Thursday, 29 September 2016

REVIEW - DE PALMA (NOAH BAUMBACH AND JAKE PALTROW)


Eschewing the sprawling, abstracted, multi-perspective approach to a tribute doc preferred by many who assume the task of helming such a project, Noah Baumbach and Jake Paltrow's de Palma opts for a leaner, simpler style, sourcing its analytical commentary from one voice alone: the director himself. We hear enough of what everyone else regards of a filmmaker's work, but what of the filmmaker's own opinions? In strictly linear fashion, with attention paid to each and every film in his canon to date, Brian de Palma walks us through his career, shedding a little light on aspects of each feature that may not be evident in their content, or offering up a subjective take on their meaning and significance, both as individual works of art and as fragments of an oeuvre that is arguably either among cinema's most under- or over-praised. It's de Palma's show, as each of his films invariably are too, and Baumbach and Paltrow wisely let him loose - a septuagenarian reclined in a chair for the vast majority of the film, he is revealed to be as active and as brilliant an artist as ever he was, until a brief epilogue casts a somewhat sombre shadow over this depiction; consideration toward the decline in his output in recent years is likely related to other factors, possibly even more unfortunate.

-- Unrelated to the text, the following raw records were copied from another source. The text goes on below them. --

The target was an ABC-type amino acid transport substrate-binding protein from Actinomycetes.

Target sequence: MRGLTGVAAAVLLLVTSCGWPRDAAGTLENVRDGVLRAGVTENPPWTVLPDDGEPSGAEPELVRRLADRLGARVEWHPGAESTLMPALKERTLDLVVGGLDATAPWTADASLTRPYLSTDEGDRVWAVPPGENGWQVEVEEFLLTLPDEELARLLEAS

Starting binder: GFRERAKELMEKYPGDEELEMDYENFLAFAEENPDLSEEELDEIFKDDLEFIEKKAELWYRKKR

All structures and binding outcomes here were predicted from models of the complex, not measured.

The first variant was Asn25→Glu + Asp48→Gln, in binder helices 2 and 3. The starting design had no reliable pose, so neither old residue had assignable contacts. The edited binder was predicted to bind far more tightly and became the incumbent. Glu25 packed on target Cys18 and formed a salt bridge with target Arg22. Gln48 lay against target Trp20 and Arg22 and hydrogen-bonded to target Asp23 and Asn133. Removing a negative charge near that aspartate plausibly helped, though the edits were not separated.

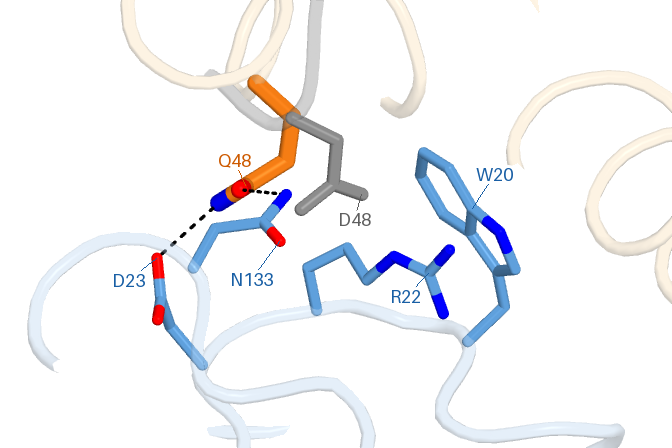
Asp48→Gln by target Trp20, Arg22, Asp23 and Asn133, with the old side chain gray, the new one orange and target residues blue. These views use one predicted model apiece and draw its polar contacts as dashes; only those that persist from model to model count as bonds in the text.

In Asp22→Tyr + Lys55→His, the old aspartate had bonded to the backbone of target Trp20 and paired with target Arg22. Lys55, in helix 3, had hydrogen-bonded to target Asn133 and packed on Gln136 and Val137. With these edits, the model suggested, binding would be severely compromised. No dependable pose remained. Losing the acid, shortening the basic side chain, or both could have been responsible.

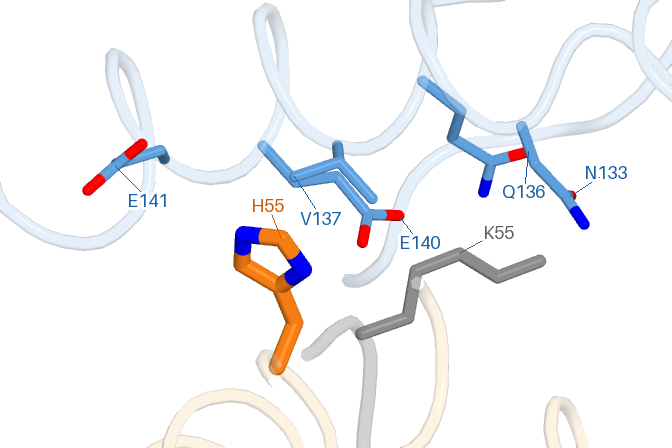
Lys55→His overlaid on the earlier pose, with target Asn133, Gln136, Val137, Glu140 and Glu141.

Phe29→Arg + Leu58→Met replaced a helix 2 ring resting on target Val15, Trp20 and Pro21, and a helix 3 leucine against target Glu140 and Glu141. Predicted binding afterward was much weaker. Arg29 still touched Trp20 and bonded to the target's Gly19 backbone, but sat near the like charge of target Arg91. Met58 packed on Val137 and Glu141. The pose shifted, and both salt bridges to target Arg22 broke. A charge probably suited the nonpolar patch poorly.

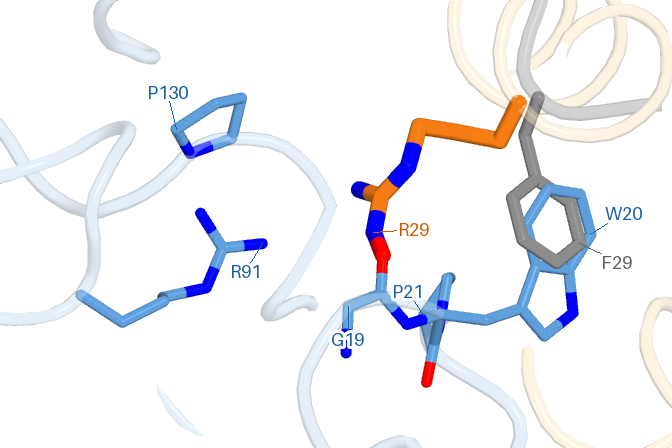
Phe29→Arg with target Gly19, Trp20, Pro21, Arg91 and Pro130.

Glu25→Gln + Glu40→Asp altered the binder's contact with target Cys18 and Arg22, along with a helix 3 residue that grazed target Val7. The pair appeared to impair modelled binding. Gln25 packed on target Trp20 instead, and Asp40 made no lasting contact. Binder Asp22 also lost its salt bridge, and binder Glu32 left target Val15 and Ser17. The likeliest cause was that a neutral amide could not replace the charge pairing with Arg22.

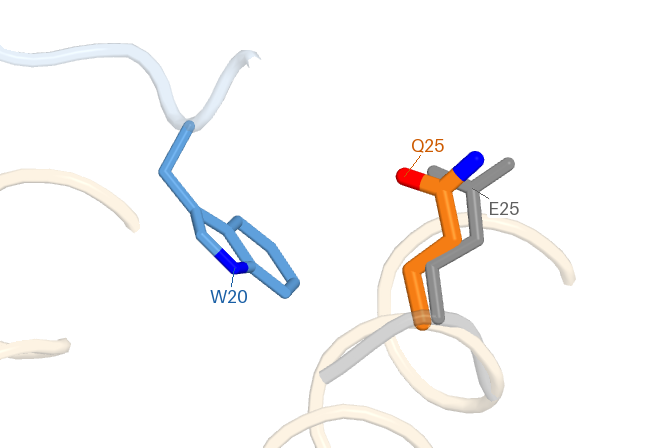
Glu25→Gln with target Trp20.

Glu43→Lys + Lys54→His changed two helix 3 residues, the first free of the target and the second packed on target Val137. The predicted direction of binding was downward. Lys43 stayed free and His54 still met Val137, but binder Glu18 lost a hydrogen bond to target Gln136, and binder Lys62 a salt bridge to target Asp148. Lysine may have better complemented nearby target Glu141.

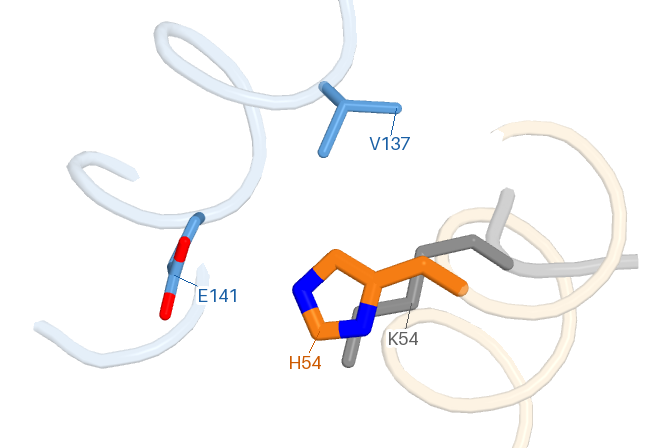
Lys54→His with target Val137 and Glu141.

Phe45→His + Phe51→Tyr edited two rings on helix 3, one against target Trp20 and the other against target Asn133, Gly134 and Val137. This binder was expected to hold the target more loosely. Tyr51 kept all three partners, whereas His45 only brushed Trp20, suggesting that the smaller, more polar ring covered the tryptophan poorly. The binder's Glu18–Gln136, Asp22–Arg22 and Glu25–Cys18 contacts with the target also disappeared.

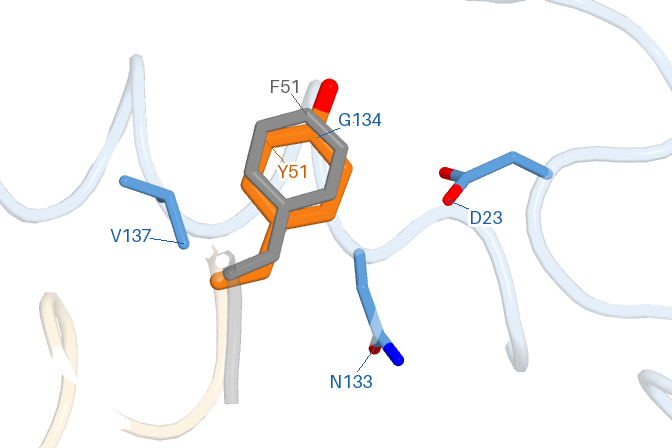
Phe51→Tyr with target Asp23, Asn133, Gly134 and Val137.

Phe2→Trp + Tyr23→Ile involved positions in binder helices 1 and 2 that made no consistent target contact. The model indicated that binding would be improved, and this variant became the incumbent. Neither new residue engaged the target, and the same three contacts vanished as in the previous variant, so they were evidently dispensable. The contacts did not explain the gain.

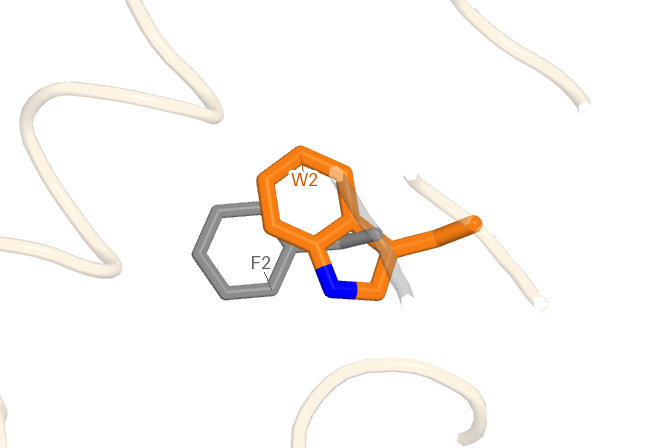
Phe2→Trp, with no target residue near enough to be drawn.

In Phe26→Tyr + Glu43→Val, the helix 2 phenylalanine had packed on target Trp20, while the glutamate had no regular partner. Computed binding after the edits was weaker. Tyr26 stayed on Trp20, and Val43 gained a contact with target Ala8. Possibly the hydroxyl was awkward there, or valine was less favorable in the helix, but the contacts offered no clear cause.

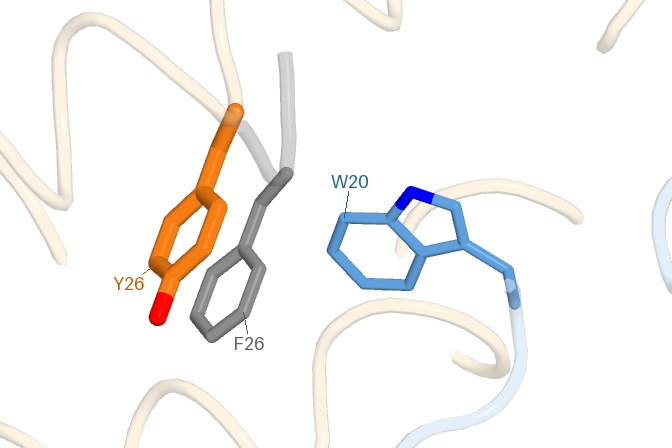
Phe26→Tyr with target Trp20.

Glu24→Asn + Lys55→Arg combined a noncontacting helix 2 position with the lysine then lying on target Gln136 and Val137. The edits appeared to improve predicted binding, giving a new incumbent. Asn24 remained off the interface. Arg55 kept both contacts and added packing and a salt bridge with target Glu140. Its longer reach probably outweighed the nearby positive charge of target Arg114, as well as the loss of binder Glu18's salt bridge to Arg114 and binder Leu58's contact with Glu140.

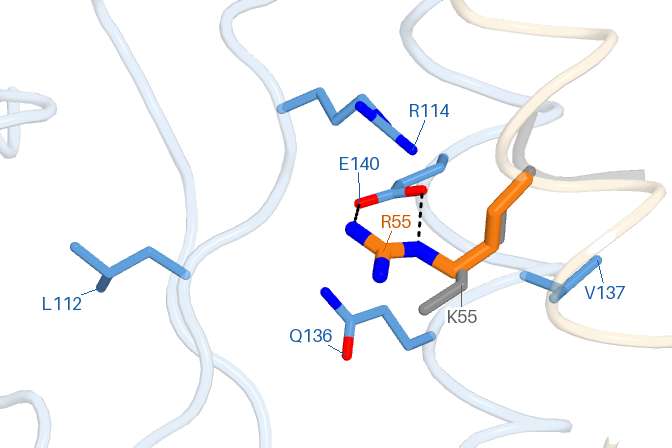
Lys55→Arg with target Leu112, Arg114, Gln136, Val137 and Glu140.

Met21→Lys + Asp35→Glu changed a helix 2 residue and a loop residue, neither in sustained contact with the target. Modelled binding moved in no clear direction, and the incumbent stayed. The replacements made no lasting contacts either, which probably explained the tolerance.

Baumbach and Paltrow can't take much of the credit for the film that de Palma is, then - theirs is the concept, which is undeniably sound, and much of its success ought to be attributed not to the directors but to the editors, Matt Mayer and Lauren Minnerath - though it's entirely fitting that its subject should claim the lion's share of that credit. A genius both behind and before the camera.